Background: Cancer cachexia is a common problem in Non-Small Cell Lung Cancer (NSCLC). In cancer cachexia there is a significant loss of adipose tissue and skeletal muscle mass. There is a need to utilise a multi-targeted approach to decrease the inflammation process and stimulate the skeletal anabolic pathways with the use of progressive resistance training (PRT) and Essential Amino Acids (EAA). Methods: ACCeRT is a randomised controlled feasibility, open-label study, investigating the acceptability, trends in efficacy and safety of a multi-targeted approach in end-stage NSCLC cachectic patients, over 20 weeks. Participants were randomised in a 1:2 ratio to Eicosapentaenoic acid (EPA) and celecoxib (Arm A), versus EPA, celecoxib, two sessions of supervised PRT per week, followed by 20g EAA over 3 days (Arm B). Results: Twenty participants enrolled in the study, seven in Arm A, and 13 in Arm B. The mean age at entry was 68.2 years and 7.95% weight loss.
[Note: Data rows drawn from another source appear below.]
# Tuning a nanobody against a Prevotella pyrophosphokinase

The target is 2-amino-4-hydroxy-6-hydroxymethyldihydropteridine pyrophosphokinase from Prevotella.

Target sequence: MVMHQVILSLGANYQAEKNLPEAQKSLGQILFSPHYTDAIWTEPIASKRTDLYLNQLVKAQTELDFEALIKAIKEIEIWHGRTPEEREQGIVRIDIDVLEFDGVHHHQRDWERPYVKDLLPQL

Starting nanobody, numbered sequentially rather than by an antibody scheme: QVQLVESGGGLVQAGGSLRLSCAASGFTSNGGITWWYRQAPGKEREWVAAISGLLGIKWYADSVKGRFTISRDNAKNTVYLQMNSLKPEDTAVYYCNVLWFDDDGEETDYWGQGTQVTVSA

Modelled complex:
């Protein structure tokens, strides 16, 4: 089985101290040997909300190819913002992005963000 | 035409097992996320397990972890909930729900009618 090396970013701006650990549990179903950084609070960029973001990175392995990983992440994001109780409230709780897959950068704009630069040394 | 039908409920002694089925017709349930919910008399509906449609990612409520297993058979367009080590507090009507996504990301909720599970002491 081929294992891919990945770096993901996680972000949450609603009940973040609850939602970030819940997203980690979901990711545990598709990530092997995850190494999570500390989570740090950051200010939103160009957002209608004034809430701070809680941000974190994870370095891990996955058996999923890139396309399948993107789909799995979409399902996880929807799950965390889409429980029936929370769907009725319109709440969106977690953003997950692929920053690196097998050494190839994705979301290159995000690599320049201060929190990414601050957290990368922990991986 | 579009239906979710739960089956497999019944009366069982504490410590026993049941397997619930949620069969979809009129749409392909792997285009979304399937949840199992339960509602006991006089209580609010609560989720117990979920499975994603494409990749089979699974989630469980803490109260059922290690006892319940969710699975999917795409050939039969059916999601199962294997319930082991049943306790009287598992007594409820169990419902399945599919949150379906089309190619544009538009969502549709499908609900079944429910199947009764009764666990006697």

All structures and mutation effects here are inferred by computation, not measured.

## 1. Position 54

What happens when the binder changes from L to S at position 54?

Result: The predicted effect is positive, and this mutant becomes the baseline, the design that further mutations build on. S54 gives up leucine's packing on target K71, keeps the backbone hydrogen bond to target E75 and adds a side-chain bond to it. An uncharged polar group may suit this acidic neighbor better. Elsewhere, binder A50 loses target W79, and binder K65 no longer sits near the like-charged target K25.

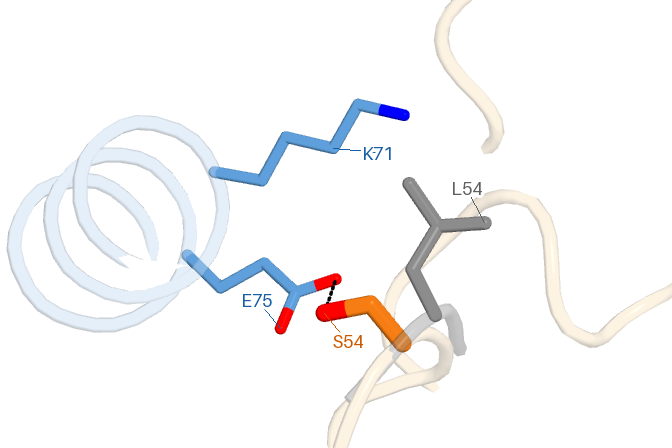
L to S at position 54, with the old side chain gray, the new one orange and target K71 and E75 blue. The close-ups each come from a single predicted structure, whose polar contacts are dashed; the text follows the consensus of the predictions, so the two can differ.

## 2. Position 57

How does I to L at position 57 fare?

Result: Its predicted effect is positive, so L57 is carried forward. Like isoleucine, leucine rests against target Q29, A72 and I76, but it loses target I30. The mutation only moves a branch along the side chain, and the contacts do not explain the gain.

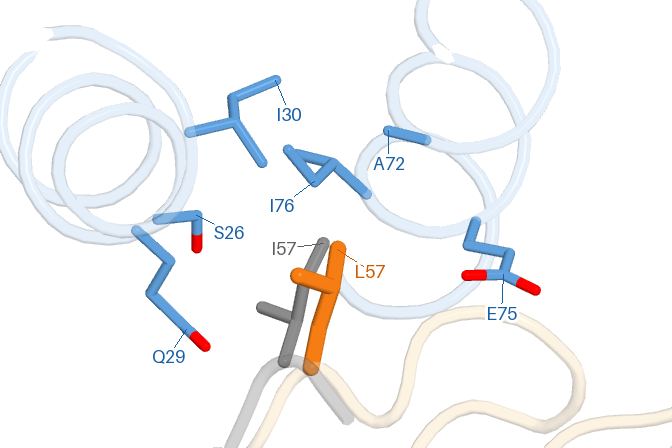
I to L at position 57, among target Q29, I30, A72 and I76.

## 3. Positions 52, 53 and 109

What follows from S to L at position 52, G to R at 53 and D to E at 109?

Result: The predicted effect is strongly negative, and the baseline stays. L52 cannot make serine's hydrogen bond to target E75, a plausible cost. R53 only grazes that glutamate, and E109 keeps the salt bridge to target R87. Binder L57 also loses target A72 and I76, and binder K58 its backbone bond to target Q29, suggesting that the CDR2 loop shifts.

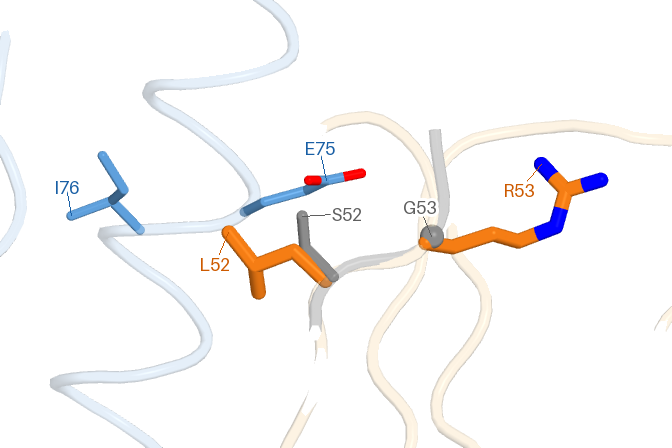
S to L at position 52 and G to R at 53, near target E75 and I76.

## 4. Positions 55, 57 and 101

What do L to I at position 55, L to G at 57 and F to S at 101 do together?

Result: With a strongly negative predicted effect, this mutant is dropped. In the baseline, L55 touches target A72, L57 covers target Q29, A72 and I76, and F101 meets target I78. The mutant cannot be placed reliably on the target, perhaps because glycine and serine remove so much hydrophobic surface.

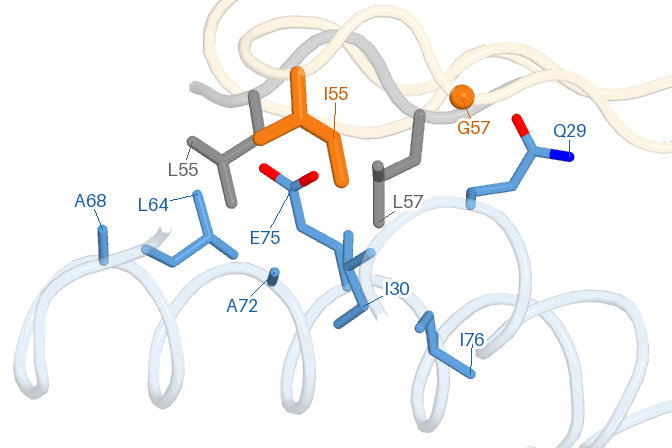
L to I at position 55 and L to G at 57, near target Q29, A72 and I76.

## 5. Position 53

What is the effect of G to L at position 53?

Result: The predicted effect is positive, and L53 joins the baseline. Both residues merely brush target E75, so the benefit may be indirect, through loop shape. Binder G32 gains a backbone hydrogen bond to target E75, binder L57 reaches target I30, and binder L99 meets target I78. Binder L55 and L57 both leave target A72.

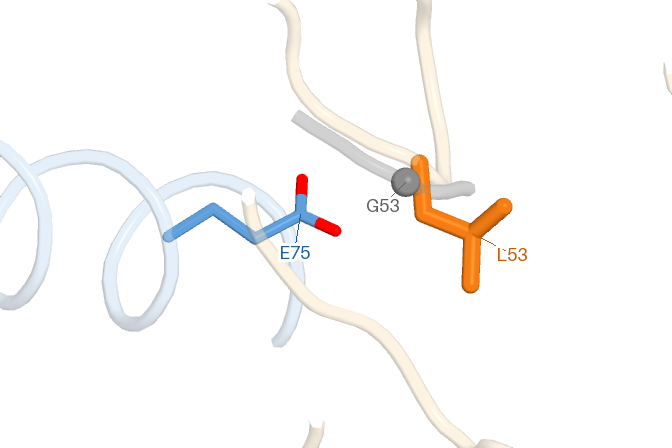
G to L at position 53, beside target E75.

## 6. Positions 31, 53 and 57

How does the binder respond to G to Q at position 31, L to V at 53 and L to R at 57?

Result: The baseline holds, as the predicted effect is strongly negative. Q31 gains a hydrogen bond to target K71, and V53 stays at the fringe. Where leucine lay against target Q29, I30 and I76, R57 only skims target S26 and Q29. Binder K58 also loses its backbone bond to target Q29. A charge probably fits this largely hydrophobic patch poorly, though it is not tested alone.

Acceptability scored high on an acceptability questionnaire, with 100% for EPA and celecoxib within both Arms, and 100% for PRT sessions and EAA within Arm B. Compliance was also high with 99.6% (Arm A) and 86.8% (Arm B) for EPA, 60.7% (Arm A) and 100% (Arm B) for celecoxib, 94.4% for PRT sessions and 76.5% for EAA, all at week 20. Results showed a net gain in BIA FFM of +1.3kg, n=2 (Arm A), compared with +0.7kg, n=7 (Arm B) at week 12, and -1.5kg, n=2 (Arm A), compared with ˗1.7kg, n=4 (Arm B) at week 20. Trends in efficacy in terms of improvement and stability in cachexia markers were seen within BIA FFM and weight, IL-6 and TNF-α levels, albumin and CRP levels, MRI, FAACT-PWB and MFSI-SF-Total scores within both Arms. There were no exercise-related adverse events, with one possible related AE of asymptomatic atrial fibrillation in one participant within Arm A. Conclusion: The above trends in efficacy in a number of cachexia markers within both Arms, and the minimal toxicity support further evaluation of this regimen within a larger phase II study. These data can serve as a baseline for future refractory cachexia studies.